§ **Problem**
Using the listing below, print exactly everything from the line with "Y13T and target" down to the line with "Interviewer: What happens with E17A?", both included, and nothing more.

§ **Dataset excerpts**
=== Begin Enclosure ===
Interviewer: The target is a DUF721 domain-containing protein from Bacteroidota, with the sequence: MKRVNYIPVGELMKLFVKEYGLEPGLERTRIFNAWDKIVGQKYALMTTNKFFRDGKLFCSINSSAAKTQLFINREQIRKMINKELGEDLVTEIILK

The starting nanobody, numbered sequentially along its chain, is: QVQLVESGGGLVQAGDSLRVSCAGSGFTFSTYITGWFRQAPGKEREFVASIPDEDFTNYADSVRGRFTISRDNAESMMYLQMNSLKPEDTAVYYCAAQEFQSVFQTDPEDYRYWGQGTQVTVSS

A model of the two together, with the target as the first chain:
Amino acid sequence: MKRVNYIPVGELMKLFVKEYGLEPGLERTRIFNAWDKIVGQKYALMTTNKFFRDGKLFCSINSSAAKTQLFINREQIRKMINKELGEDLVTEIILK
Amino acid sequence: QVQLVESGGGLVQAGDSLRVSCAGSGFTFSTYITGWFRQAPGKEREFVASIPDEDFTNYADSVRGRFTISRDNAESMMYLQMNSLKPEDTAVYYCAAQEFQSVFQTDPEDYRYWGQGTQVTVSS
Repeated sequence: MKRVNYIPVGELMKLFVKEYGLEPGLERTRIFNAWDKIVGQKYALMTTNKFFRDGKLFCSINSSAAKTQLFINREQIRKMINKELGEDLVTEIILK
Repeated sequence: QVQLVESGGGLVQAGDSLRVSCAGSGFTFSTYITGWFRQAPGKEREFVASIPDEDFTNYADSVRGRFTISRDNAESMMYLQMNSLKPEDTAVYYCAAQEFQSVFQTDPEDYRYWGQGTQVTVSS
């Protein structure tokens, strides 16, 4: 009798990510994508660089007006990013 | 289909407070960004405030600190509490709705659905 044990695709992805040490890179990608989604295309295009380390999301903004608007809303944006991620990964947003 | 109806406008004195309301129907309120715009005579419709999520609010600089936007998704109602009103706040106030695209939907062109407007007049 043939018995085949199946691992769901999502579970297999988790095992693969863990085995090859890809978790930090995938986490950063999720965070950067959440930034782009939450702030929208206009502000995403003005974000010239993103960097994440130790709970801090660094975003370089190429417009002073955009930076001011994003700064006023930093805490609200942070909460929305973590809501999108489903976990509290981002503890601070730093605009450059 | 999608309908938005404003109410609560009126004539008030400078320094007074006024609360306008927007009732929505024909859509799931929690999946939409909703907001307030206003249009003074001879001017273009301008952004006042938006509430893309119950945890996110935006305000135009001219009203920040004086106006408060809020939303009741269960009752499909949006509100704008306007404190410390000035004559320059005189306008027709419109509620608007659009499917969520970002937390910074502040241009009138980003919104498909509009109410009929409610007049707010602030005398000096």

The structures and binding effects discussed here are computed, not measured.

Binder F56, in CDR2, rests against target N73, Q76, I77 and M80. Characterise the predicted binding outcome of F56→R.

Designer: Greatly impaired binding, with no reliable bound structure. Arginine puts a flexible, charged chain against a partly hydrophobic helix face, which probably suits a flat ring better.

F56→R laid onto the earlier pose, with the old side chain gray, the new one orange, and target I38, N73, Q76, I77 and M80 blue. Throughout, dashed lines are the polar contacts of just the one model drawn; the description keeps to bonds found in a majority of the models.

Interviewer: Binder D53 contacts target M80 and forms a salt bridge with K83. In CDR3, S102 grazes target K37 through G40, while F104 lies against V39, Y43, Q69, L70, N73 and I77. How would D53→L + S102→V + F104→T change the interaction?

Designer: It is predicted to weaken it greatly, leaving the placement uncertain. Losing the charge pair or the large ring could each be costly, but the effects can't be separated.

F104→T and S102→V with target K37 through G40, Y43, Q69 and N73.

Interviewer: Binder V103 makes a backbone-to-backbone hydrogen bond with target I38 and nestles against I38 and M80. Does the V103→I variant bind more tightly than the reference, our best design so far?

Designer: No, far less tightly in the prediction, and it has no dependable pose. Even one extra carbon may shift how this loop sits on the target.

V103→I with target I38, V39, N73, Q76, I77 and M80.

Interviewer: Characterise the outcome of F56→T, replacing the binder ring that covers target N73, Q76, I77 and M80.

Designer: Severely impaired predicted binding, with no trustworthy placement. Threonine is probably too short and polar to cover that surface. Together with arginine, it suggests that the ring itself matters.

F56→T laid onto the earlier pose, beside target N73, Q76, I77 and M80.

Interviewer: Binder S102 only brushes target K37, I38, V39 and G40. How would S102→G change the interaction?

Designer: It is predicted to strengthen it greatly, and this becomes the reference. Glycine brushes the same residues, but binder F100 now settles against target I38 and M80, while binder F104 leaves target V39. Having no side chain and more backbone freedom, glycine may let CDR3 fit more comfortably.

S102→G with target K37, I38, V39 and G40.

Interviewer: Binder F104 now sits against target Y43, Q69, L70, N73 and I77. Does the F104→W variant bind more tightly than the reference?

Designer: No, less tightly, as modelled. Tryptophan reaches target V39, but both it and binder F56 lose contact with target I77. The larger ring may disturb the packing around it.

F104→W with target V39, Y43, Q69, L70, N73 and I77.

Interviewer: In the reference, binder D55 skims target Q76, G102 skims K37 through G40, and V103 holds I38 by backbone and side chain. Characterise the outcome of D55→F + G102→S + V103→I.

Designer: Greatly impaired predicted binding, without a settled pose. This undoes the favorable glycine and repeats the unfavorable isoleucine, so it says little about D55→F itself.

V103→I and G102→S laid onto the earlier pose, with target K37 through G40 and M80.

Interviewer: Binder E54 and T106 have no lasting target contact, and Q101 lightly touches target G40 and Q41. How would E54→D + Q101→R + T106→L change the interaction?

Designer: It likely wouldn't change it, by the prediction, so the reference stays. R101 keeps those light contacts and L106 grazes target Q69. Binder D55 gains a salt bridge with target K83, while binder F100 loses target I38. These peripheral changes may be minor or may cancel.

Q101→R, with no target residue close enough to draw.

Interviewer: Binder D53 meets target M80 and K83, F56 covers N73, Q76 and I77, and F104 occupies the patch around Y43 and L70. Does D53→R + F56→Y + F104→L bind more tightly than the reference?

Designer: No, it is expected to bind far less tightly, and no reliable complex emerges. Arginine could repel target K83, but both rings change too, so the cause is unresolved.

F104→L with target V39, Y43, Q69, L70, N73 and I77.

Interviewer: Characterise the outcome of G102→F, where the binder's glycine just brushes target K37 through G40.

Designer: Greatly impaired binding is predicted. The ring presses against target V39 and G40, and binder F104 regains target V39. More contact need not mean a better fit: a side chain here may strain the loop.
=== End Enclosure ===
=== Begin Enclosure ===
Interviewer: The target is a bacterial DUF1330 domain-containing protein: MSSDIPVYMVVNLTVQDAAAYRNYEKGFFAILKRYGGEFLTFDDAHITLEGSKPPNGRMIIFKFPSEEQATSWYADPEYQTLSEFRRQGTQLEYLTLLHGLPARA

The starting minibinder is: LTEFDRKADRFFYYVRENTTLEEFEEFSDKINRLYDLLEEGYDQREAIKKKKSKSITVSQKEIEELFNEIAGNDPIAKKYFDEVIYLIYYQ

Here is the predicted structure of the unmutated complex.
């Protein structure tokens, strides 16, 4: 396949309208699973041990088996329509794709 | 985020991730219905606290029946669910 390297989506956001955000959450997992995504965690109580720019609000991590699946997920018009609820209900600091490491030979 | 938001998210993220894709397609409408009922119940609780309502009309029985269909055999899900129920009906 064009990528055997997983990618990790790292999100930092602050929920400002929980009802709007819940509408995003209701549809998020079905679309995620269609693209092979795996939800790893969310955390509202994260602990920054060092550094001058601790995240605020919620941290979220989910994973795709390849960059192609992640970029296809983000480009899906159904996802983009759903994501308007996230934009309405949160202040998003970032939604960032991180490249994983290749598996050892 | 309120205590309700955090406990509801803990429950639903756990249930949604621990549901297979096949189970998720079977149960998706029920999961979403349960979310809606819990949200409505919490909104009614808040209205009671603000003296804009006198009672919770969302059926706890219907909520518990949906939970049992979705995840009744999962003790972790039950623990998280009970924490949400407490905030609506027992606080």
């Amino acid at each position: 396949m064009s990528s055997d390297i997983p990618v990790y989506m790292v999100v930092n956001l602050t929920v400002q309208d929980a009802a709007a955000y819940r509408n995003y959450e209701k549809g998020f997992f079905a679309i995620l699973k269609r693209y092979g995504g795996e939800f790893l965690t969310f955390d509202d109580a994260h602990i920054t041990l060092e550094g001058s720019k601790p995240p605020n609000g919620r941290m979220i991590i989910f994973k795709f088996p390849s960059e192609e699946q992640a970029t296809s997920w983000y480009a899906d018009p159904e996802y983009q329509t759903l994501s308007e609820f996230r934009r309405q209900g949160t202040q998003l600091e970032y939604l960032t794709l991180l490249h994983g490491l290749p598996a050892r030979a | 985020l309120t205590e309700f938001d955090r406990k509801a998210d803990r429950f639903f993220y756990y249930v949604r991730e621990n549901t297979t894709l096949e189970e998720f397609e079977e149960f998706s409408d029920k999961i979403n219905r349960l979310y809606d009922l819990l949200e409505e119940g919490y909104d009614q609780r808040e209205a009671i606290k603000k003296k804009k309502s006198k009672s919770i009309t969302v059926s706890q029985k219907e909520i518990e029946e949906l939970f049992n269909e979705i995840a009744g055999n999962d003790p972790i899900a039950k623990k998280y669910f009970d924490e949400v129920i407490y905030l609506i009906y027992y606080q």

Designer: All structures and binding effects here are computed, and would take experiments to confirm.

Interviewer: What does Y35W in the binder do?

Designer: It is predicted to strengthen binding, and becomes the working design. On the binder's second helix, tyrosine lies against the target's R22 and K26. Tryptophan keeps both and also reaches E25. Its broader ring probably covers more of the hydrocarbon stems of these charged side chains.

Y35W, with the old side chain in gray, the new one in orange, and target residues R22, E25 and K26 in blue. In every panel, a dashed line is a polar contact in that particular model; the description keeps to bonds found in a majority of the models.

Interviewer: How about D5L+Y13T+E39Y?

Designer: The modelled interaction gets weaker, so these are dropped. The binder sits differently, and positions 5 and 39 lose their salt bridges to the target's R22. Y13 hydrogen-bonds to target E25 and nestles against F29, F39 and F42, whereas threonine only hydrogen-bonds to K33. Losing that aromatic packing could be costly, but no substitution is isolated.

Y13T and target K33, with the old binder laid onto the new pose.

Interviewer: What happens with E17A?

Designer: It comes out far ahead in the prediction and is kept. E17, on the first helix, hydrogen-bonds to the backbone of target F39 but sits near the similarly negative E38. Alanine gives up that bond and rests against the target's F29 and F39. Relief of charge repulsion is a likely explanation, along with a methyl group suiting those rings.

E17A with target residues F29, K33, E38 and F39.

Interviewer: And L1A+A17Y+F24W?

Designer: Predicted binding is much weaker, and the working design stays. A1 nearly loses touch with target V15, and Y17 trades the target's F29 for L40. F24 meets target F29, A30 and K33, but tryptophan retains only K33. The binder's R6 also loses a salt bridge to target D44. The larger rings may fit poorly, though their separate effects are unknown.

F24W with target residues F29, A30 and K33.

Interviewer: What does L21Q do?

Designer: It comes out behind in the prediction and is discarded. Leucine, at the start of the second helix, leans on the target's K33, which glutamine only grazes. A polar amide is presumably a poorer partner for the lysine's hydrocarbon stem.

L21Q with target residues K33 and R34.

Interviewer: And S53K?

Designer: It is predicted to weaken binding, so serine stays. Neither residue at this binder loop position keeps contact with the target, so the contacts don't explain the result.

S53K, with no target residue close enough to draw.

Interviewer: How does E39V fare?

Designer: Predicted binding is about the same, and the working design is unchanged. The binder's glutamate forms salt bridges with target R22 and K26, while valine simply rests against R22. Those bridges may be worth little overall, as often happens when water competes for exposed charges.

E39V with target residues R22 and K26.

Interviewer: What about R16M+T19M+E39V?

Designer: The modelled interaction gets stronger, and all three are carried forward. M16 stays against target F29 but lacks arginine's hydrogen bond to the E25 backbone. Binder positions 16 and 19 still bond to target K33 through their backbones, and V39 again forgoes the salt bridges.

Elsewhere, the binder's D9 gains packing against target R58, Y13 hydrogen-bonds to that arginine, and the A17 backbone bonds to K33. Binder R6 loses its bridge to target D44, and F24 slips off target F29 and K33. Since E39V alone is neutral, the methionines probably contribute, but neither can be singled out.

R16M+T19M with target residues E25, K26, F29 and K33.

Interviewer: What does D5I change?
=== End Enclosure ===
§ **Written solution**
Y13T and target K33, with the old binder laid onto the new pose.

Interviewer: What happens with E17A?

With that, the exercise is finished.